Tomographic three-dimensional (3D) imaging process
Stereo paired 3D images of brain FDOPA PET images were prepared using the AVS5.1 software system (AVS Inc., Waltham, MA, U.S.A.) on a Sun SPARC 10/41 workstation. Brain FDOPA PET images were first segmented by thresholding the image pixel values into three levels, resulting in images consisting of only three different regions, namely, (a) one of high specific tracer uptake, (b) one of low tracer uptake, and (c) one outside of the animal's head. An edge detection technique was used to determine the surfaces of the cranium and the structures of high specific tracer uptake. Lighting and shading from the surfaces were generated by ray tracing (486 × 486 with interpolation). Moderate transparency was applied to the cranial surface (in blue), while the surfaces of specific uptake structures were opaque (yellow). Stereo-pairs were produced by 3D lateral movement of the object in generating the lighting and shading (i.e., the ray tracing step).
RESULTS
Brain and peripheral kinetics (monkeys)
Figure 1 shows typical images 90–120 min after systemic injection of the radiolabeled amino acids (6-FMT, 4-FMT, and FDOPA) in nonhuman primates [C. aethiops (vervet), n = 9]. Accumulation of radioactivity was consistent with localization of central dopamine-rich structures (Hefti et al., 1981). In all cases, specific (striatum) to nonspecific (cerebellum) ratios increased with time (Table 1). However, these ratios are dependent on the radiolabeled amino acid being higher for 6-FMT (and 4-FMT) than for FDOPA. These new radiofluorinated m-tyrosine analogs also accumulated in innervation sites rich in aromatic amino acid decarboxylase (e.g., brain stem), as shown in Fig. 2 with 6-FMT. Figure 3 shows representative arterial plasma total radioactivity and 6-FDOPA (t1/2 = 23 min), 4-FMT (t1/2 = 32 min), and 6-FMT (t1/2 = 57 min) clearance curves in monkeys. Table 2 shows the metabolite composition at selected time points (90 and 120 min postinjection) obtained from the monkey arterial plasma activity curves. The plasma FDOPA metabolite profile comprised mainly FDOPA and 3-OMFD, consistent with previous observations in monkeys (Melega et al., 1990a, 1991a). Other metabolites (e.g., FDA sulfoconjugate, 7.1 ± 2.3%) derived from incomplete inhibition of peripheral AAAD with carbidopa were also observed. Both radiofluorinated L-m-tyrosines, 4-FMT and 6-FMT, showed different arterial plasma metabolite profiles. As expected, neither 4-FMT (Melega et al., 1989) nor 6-FMT are substrates for COMT and, hence, no COMT-moderated products were present in plasma. However, under the conditions of the experiments, both 4-FMT and 6-FMT showed products of AAAD-mediated peripheral decarboxylation even with carbidopa administrations, paralleling results obtained with FDOPA. Interestingly, the peripherally formed 6-[18F]fluoro-m-tyramine (FMA) appears moderately resistant to monoamine oxidase (MAO) oxidation, but susceptible to O-sulfation mediated by phenolsulfotransferase (EC 2.8.2.1) (Roth, 1986). Similarly, 4-FMA, formed by AAAD-mediated decarboxylation of 4-FMT, is also subsequently conjugated by phenolsulfotransferase in peripheral tissues. In contrast to 6-FMA, however, 4-FMA suffers extensive MAO oxidation to form 4-fluoro-3-hydroxyphenylacetic acid (FPAC) as its final metabolite, as estimated by HPLC. Similar results were also observed peripherally in rodents (Fig. 4).

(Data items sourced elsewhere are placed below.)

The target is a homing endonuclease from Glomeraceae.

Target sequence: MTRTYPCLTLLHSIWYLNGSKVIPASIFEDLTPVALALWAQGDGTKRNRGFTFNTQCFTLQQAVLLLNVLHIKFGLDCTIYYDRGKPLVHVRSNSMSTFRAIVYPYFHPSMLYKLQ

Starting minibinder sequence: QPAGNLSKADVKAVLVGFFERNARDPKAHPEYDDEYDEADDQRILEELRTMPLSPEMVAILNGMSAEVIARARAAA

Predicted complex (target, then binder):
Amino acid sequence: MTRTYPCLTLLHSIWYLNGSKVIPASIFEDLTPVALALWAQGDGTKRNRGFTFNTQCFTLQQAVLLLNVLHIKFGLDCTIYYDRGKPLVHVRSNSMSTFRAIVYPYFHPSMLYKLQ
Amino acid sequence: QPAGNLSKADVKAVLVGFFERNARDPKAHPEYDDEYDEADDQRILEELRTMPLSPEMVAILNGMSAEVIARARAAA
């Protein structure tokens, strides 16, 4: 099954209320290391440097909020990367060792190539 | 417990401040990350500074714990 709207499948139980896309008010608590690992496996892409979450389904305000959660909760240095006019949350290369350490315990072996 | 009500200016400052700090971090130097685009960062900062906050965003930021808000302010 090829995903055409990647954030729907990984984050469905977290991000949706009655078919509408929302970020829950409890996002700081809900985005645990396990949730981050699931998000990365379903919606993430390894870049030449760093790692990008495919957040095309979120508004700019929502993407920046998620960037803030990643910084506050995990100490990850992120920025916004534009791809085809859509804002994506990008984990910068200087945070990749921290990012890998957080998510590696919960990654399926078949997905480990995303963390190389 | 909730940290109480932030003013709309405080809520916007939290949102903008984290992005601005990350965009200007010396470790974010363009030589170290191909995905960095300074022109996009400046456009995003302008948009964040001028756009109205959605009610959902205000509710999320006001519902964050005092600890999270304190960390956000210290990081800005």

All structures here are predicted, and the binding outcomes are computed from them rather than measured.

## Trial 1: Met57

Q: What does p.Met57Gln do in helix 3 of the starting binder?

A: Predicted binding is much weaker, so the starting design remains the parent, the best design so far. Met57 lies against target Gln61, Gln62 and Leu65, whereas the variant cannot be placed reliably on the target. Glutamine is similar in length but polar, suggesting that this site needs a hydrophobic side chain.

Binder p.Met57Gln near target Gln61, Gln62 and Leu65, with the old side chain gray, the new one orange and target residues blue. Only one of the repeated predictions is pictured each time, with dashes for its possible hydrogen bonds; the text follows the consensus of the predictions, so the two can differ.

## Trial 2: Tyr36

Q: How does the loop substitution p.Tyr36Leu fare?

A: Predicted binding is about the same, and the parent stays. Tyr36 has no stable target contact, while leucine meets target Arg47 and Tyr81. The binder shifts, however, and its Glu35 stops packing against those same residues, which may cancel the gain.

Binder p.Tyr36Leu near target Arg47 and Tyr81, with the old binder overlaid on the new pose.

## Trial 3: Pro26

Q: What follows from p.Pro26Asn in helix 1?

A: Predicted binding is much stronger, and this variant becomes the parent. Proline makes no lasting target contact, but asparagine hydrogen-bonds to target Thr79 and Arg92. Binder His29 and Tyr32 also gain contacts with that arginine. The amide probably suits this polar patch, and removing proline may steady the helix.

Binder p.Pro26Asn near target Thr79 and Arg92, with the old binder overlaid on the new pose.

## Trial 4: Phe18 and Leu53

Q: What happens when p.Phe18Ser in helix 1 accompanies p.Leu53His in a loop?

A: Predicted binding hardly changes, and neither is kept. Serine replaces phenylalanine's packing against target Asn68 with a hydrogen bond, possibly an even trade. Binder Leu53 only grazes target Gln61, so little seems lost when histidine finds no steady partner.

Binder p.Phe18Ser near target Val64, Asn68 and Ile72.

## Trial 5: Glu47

Striatum/cerebellum ratios in monkeys a
From tomographic determinations; data are mean ± 1SD values.
n = 3.
Arterial plasma metabolites in nonhuman primates a
Data are mean ± 1SD values (n = 3).
Products of 3-O-methylation.
Products of AAAD-mediated decarboxylation (amines), including amine-O-sulfate.
Includes all amine metabolites.

Representative tomographic sum images obtained 90–120 min postinjection of the radiofluorinated amino acids in vervet monkeys (see Material and Methods). Note the higher signal-to-noise (specific: non specific) ratios observed with the radiofluorinated L-m-tyrosines than with FDOPA.

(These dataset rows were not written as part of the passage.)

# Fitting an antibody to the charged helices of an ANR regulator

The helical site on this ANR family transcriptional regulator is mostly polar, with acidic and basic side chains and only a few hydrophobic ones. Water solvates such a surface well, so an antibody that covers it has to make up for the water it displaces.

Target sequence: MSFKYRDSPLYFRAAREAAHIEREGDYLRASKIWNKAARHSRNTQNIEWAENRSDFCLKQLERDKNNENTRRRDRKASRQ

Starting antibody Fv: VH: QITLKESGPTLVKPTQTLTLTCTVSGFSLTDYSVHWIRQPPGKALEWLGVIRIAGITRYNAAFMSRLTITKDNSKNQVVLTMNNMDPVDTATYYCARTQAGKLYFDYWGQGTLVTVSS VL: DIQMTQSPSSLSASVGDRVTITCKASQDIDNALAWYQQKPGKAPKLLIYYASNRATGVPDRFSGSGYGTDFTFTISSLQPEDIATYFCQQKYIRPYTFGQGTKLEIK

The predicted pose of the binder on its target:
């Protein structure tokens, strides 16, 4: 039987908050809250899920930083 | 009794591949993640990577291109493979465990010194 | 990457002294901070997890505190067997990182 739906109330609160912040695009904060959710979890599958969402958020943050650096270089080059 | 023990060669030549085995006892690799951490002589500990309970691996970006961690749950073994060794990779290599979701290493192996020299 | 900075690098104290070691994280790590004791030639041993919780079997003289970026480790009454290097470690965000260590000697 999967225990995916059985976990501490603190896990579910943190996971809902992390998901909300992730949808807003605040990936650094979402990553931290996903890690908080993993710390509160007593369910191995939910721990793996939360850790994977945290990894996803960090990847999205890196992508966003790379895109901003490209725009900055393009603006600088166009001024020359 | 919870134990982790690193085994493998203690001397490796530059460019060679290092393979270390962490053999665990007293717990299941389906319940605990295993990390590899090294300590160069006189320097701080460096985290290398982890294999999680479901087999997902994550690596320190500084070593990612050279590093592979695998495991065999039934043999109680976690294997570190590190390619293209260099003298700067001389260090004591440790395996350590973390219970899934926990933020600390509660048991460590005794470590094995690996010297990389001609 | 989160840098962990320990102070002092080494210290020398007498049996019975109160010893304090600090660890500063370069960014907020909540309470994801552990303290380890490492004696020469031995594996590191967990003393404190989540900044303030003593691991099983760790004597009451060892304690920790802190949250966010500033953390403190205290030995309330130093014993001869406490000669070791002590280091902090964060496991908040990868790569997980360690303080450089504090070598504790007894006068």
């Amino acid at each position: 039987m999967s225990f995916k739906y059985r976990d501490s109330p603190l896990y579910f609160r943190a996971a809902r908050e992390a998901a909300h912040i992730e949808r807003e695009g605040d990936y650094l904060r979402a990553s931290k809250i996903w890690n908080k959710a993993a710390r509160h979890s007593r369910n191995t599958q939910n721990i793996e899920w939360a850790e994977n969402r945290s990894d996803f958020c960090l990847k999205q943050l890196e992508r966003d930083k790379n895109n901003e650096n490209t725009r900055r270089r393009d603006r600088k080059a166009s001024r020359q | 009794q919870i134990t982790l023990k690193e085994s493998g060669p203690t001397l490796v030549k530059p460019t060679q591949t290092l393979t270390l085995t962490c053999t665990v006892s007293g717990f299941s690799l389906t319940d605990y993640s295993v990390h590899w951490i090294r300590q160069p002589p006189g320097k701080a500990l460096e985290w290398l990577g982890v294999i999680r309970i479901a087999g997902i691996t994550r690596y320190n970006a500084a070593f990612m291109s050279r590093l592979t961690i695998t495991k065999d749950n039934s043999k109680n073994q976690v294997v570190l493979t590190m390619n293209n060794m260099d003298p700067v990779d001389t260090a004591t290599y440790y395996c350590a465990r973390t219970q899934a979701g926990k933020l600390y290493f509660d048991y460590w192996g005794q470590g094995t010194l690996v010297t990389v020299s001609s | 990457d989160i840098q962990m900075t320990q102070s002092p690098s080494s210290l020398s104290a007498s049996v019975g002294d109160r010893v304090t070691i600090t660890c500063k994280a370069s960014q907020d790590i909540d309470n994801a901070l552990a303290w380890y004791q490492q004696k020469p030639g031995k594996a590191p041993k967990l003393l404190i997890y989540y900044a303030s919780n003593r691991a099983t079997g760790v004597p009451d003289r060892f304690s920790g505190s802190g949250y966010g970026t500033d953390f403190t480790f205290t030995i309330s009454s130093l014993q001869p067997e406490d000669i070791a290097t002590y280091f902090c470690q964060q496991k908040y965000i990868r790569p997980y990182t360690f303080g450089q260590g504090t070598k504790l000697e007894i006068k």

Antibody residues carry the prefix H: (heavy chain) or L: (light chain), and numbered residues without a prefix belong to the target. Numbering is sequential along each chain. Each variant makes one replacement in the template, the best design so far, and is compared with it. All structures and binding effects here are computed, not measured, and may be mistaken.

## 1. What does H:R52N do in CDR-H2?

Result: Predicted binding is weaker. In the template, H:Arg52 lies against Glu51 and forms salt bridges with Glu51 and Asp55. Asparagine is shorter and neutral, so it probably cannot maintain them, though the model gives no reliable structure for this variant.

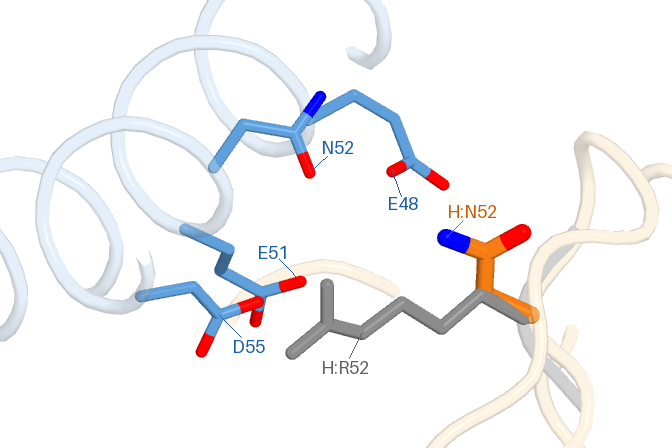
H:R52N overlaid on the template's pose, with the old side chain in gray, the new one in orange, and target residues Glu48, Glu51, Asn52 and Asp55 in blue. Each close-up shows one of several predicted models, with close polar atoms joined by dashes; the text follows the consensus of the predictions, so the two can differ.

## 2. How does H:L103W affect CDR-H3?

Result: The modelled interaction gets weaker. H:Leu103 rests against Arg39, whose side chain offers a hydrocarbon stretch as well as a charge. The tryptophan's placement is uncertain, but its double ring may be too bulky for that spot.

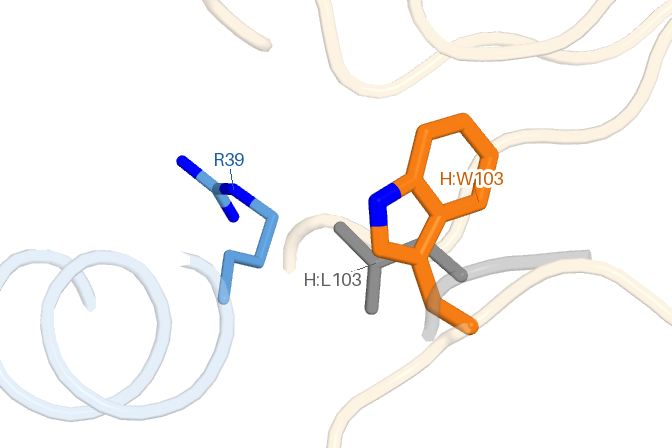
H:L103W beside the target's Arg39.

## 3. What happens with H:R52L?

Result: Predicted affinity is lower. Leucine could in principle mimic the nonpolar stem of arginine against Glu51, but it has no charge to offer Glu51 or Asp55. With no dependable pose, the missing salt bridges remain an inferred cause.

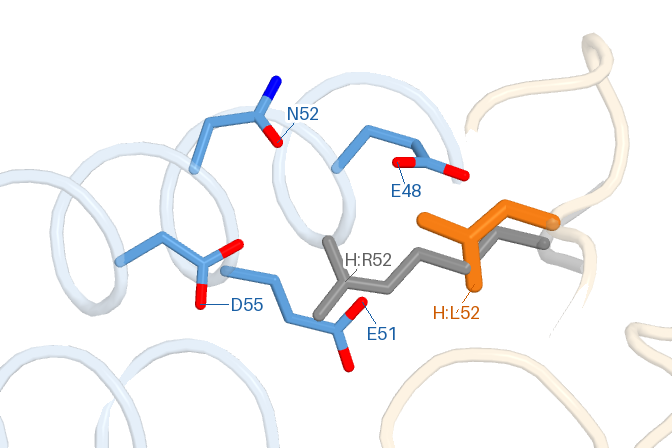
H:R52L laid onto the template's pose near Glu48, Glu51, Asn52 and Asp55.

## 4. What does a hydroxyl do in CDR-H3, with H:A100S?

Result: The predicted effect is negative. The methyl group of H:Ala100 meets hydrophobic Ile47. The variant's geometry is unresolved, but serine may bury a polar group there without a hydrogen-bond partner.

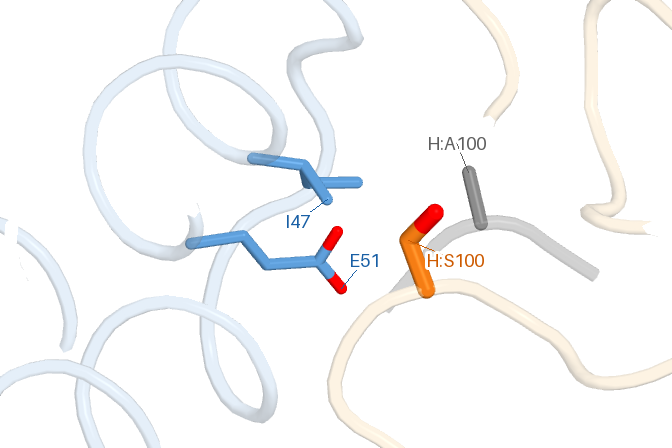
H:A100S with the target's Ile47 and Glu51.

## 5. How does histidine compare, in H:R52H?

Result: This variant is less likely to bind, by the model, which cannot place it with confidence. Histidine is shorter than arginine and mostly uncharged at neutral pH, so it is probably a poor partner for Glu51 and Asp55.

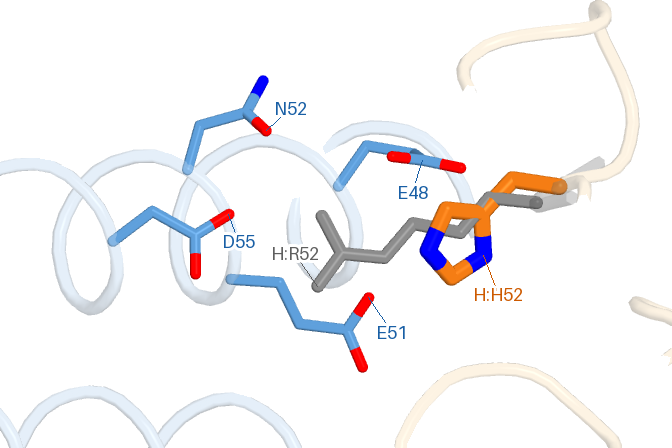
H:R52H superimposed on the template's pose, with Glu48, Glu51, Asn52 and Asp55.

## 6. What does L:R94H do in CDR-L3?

Three-dimensional stereopaired PET images (posterior view) of a monkey brain, integrated from 90 to 120 min after injection of 6-FMT. Note distribution of activity (yellow) in the basal ganglia and brain stem. Cranial outline is shown in blue; a portion of cranial outline has been erased for clarity.

Representative arterial plasma time-activity curves and metabolite(s) profile after i.v. injection of 6-FMT (

Arterial plasma metabolite profile in rats (carbidopa, 5 mg/kg), 30 min after injection of 6-FMT (shaded), 4-FMT (white), or FDOPA (black). Note the absence of COMT products with the radiofluorinated L-m-tyrosine analogs (*); 3-OMFD is the most prominent metabolite in arterial plasma at the same time point. However, an increase in AAAD products and, consequently, MAO oxidation products, is observed with the radiofluorinated L-m-tyrosine derivatives (see text for discussion). 4-FMT: mean ± 1SD; FDOPA and 6-FMT: mean of two determinations. Conversion rate constants in plasma (Huang et al., 1991) are as follows: 6-FMT: 0.0082 ± 0.0070 min−1; 4-FMT: 0.0195 ± 0.0019; and FDOPA: 0.0115 ± 0.0013.

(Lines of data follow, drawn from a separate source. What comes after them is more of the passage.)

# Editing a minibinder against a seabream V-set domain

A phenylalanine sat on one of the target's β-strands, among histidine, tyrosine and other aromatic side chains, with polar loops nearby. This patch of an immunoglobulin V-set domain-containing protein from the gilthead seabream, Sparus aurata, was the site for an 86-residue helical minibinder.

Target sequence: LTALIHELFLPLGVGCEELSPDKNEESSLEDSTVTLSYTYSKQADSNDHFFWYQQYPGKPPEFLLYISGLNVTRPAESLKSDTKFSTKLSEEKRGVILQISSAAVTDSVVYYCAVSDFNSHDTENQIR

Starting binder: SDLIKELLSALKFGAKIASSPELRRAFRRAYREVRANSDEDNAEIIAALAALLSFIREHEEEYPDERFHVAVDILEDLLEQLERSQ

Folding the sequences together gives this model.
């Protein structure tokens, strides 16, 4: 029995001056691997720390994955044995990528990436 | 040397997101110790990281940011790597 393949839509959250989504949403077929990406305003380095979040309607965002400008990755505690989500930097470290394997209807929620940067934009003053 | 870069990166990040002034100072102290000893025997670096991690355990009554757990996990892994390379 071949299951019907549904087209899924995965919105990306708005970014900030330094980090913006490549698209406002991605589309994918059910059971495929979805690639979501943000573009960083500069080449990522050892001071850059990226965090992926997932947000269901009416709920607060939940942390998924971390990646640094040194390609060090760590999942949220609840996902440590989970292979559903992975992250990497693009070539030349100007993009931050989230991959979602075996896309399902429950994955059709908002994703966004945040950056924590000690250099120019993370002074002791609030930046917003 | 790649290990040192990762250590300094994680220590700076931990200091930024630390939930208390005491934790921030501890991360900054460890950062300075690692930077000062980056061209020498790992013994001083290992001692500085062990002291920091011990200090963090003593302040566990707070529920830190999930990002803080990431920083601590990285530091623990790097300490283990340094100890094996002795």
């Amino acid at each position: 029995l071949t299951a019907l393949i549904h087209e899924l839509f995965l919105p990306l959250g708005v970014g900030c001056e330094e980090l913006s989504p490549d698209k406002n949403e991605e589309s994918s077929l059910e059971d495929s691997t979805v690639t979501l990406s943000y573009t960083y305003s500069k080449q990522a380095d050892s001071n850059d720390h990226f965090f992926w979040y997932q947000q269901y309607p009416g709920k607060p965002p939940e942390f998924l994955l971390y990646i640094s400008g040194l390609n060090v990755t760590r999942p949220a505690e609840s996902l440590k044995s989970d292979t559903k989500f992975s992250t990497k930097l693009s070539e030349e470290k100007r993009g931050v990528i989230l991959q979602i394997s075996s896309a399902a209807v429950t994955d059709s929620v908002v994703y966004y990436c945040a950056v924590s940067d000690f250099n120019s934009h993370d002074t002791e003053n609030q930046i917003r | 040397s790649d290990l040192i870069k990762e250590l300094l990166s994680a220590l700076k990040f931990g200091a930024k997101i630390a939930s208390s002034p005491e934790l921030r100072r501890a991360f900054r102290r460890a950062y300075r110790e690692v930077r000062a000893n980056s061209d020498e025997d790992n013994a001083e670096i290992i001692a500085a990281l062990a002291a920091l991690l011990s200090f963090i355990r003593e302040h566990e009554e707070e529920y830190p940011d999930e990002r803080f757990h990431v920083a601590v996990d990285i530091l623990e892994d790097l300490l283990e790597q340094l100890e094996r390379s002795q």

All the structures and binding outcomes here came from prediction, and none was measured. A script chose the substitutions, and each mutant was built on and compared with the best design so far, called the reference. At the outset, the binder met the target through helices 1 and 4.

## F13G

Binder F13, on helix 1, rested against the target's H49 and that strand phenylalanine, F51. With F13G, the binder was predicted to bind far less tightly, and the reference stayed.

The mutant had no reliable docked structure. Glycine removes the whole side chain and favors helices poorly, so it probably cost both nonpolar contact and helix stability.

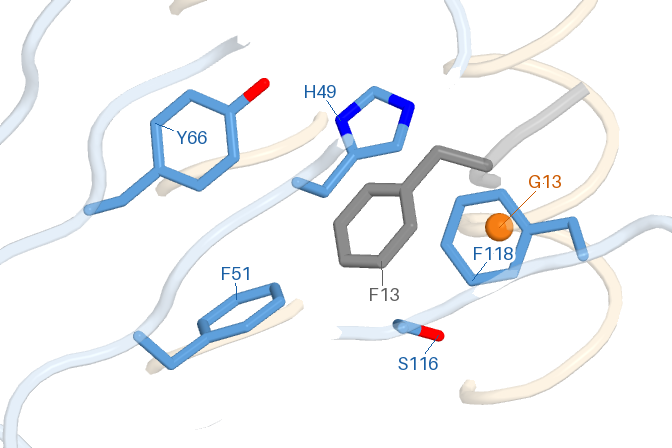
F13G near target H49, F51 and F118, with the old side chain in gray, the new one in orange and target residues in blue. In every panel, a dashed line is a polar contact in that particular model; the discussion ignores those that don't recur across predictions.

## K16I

Figure 5 shows tissue TACs in striatum and cerebellum of monkeys for the three radiolabeled amino acids and their model-fitted curves. For the same injected dose (1 mCi/kg), striatal uptakes were in the order of 6-FMT > 4-FMT > FDOPA. The continuing rise of striatal radioactivity 30 min after 6-FMT injection was consistent with the relatively high 6-FMT time-dependent plasma concentration (Fig. 3). The slower plasma clearance for 6-FMT compared with those of 4-FMT and FDOPA was also reflected in the cerebellar activity. In the case of FDOPA, the relatively high cerebellar level at late times was mostly due to the presence of 3-OMFD (Melega et a., 1990b), which crossed the BBB from the plasma. It should be noted that the apparent decrease of the striatal 4-FMT accumulation after 30 min (Fig. 5) was related to the fast decrease in cerebral 4-FMT concentrations that followed its rapid rate of plasma clearance and was not due to a larger clearance rate of labeled metabolites produced in brain tissue (see model-fitting results below). For FDOPA, the striatal activity and plasma FDOPA concentrations also fell rapidly; this was offset by an increase in plasma 3-OMFD, which was transported from plasma across the BBB. Therefore, the fall of the striatal FDOPA curve was not as apparent as that of 4-FMT.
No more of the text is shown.